I think that people were expecting to see a benefit with immunotherapy given how potent it had been in second-line. But to see that there’s some patients who may not ever need to see chemotherapy for metastatic recurrence disease is really a remarkable change.
You stated that these patients may not have to see chemotherapy. In the current paradigm, where is the unmet need that this could fill?
The extreme regimen has been the best that we have, but I don’t think anyone has enjoyed using it. It’s quite toxic. There is a risk of neutropenia and patients develop a rash. There are days when they really don’t feel well. And then it has a response rate of 36 percent and a median overall survival of 10.7 months. And for anybody who has metastatic head and neck cancer you don’t want to hear that that’s your average life expectancy. I think the unmet need is the fact that we are using a toxic regimen and although it does lead to responses and helps people live longer, it’s been a modest effect. Keytruda clearly looks better.

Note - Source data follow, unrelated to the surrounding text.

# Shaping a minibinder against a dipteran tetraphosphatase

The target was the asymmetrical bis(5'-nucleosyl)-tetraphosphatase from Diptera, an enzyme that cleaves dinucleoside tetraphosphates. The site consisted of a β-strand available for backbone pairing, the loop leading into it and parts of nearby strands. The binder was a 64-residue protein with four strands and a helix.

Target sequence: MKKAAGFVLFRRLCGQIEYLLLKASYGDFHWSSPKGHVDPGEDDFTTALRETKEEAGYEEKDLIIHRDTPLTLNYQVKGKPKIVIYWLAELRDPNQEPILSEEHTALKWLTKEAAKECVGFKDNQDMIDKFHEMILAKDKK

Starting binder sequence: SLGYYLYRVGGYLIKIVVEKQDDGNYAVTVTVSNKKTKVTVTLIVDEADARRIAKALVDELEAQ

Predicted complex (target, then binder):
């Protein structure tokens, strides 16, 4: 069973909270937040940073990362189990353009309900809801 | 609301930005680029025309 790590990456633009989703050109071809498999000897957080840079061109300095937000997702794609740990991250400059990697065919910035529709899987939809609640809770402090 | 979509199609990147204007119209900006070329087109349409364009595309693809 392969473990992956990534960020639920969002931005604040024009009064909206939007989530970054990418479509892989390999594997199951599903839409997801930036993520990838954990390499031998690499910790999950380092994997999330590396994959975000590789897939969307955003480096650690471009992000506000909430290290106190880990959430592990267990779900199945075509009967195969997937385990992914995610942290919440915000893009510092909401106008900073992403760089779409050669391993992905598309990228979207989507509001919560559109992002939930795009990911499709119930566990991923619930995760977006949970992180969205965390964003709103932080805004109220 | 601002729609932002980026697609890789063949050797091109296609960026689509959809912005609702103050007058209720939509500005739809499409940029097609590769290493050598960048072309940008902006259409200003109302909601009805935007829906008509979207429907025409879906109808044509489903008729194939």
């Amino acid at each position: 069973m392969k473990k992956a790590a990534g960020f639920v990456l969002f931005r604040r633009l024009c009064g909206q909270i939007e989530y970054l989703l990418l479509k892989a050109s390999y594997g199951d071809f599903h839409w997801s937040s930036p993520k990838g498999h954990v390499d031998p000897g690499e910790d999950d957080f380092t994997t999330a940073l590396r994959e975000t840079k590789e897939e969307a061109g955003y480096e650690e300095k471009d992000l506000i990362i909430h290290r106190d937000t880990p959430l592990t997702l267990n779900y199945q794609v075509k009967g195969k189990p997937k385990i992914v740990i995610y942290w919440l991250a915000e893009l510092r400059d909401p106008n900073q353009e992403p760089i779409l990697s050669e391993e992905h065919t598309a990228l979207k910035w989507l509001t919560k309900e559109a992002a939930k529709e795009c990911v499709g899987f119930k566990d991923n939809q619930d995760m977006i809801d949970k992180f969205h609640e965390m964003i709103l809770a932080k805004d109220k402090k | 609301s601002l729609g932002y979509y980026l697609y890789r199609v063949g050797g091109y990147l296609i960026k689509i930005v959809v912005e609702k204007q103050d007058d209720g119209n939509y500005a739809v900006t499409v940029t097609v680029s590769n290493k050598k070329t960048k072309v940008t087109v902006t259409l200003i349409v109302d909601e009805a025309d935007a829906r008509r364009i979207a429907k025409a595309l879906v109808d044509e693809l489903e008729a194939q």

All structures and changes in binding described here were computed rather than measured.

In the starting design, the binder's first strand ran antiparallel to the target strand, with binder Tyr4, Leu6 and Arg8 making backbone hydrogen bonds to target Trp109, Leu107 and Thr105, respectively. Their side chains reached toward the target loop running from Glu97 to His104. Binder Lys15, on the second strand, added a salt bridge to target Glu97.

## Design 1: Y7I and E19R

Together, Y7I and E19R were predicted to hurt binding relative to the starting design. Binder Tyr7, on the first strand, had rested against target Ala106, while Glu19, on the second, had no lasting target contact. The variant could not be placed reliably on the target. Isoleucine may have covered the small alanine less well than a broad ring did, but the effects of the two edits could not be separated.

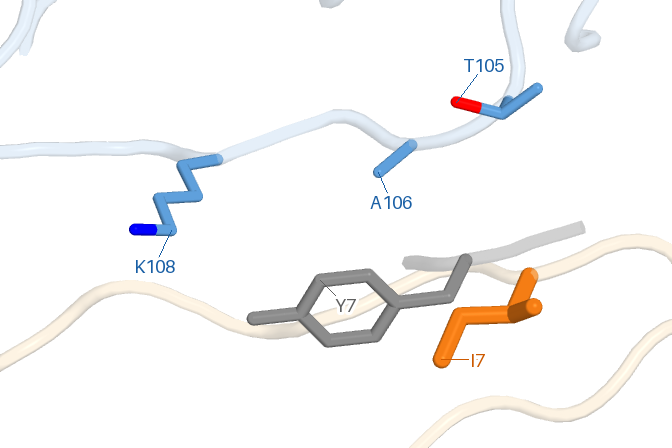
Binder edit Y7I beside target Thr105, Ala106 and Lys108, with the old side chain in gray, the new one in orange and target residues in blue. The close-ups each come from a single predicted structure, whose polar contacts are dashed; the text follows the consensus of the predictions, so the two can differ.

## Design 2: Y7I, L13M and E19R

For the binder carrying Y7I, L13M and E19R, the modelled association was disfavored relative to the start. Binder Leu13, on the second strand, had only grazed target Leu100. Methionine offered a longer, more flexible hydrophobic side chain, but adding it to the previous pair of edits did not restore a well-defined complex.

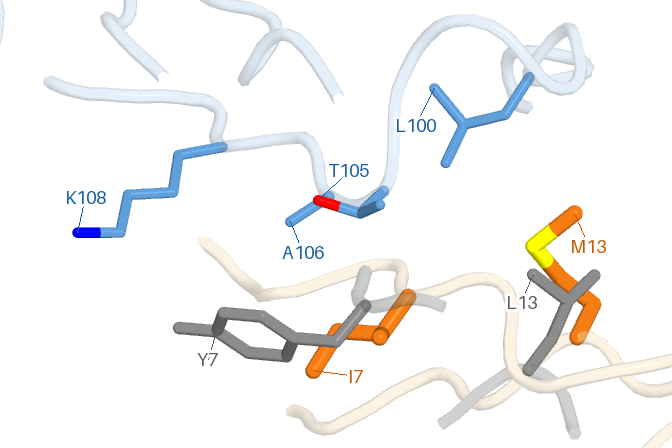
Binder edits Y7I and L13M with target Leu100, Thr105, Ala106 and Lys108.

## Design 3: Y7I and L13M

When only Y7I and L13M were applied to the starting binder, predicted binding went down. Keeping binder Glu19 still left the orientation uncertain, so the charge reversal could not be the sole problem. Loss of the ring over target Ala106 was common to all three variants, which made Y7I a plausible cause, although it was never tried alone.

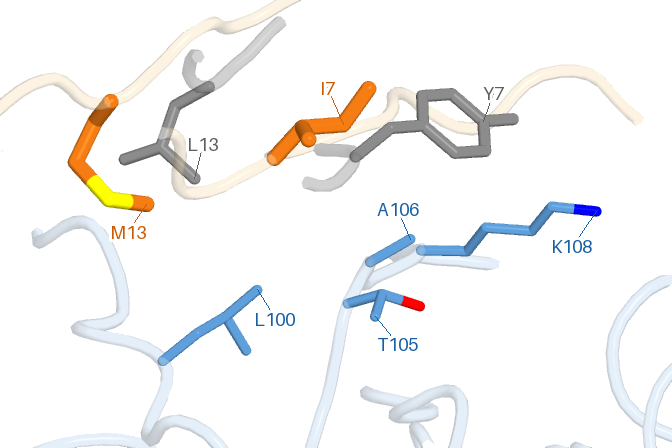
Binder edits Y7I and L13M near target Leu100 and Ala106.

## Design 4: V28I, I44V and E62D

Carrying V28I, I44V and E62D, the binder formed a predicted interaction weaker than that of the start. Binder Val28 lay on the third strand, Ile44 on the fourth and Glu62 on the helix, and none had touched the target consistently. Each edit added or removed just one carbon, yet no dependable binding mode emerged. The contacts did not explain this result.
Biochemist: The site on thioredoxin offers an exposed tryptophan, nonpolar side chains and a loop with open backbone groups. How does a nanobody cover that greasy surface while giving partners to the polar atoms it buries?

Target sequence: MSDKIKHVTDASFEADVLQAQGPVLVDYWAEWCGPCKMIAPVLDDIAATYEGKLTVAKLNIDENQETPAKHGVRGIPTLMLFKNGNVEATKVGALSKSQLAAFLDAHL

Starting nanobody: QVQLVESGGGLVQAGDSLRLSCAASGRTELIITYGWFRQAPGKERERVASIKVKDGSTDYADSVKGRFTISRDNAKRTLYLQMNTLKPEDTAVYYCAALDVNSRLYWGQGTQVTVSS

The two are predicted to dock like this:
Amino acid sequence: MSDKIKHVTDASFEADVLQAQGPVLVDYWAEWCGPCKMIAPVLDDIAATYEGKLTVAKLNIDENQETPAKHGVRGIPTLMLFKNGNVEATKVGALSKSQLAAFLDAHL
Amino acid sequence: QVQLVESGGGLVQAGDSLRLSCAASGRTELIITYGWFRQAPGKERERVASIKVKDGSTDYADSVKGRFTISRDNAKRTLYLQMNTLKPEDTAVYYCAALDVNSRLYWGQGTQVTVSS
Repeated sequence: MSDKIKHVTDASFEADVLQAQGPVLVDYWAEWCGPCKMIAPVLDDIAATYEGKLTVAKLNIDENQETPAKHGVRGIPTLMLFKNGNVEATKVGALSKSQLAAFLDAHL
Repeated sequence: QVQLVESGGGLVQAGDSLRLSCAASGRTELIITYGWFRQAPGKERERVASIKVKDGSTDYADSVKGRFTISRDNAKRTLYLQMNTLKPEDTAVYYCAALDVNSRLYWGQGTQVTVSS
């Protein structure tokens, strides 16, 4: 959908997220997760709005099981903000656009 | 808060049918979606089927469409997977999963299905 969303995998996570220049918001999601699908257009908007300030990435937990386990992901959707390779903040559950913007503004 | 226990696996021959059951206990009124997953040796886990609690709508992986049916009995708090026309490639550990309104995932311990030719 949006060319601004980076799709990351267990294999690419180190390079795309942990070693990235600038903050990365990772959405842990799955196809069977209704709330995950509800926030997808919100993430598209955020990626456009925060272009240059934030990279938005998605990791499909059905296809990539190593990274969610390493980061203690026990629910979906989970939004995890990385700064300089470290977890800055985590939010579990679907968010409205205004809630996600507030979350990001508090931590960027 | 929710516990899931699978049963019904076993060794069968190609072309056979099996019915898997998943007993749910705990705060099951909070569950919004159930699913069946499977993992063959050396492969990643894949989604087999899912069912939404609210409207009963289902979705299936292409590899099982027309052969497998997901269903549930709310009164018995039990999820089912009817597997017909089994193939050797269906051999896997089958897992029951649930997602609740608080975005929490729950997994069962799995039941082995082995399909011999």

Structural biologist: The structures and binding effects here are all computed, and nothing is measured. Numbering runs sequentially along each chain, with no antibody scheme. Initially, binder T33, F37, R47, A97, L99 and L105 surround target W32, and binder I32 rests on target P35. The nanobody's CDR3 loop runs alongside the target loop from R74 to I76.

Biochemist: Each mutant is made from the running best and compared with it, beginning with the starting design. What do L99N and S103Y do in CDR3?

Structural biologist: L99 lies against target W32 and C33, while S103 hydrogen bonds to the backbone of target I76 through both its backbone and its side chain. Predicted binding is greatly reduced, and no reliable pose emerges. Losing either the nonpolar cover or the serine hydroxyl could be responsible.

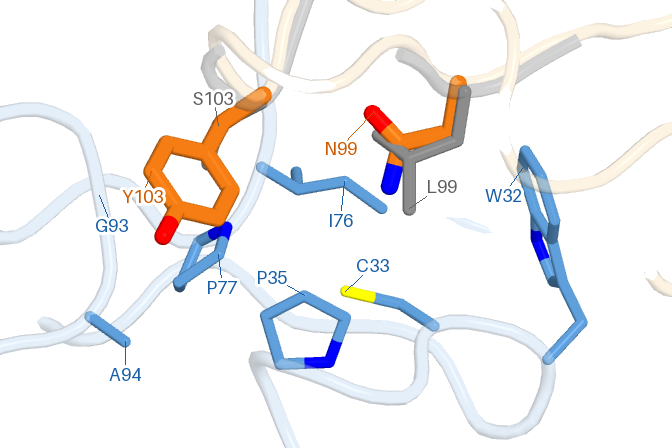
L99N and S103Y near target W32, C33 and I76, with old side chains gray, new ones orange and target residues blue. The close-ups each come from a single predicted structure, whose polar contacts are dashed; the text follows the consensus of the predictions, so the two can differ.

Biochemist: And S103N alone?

I think we are also anticipating that there will be trials forthcoming in the incorporation of these agents. For now, seeing a regimen that is no more toxic in the case of Keytruda plus chemotherapy is more effective and in the case of the CPS-20 patients who may not need to see chemotherapy, is much less toxic. I think that really meets what had been identified as unmet needs in these patients. Obviously, we are looking for novel immunotherapy combinations that will get even more patients into complete response and be even more durable.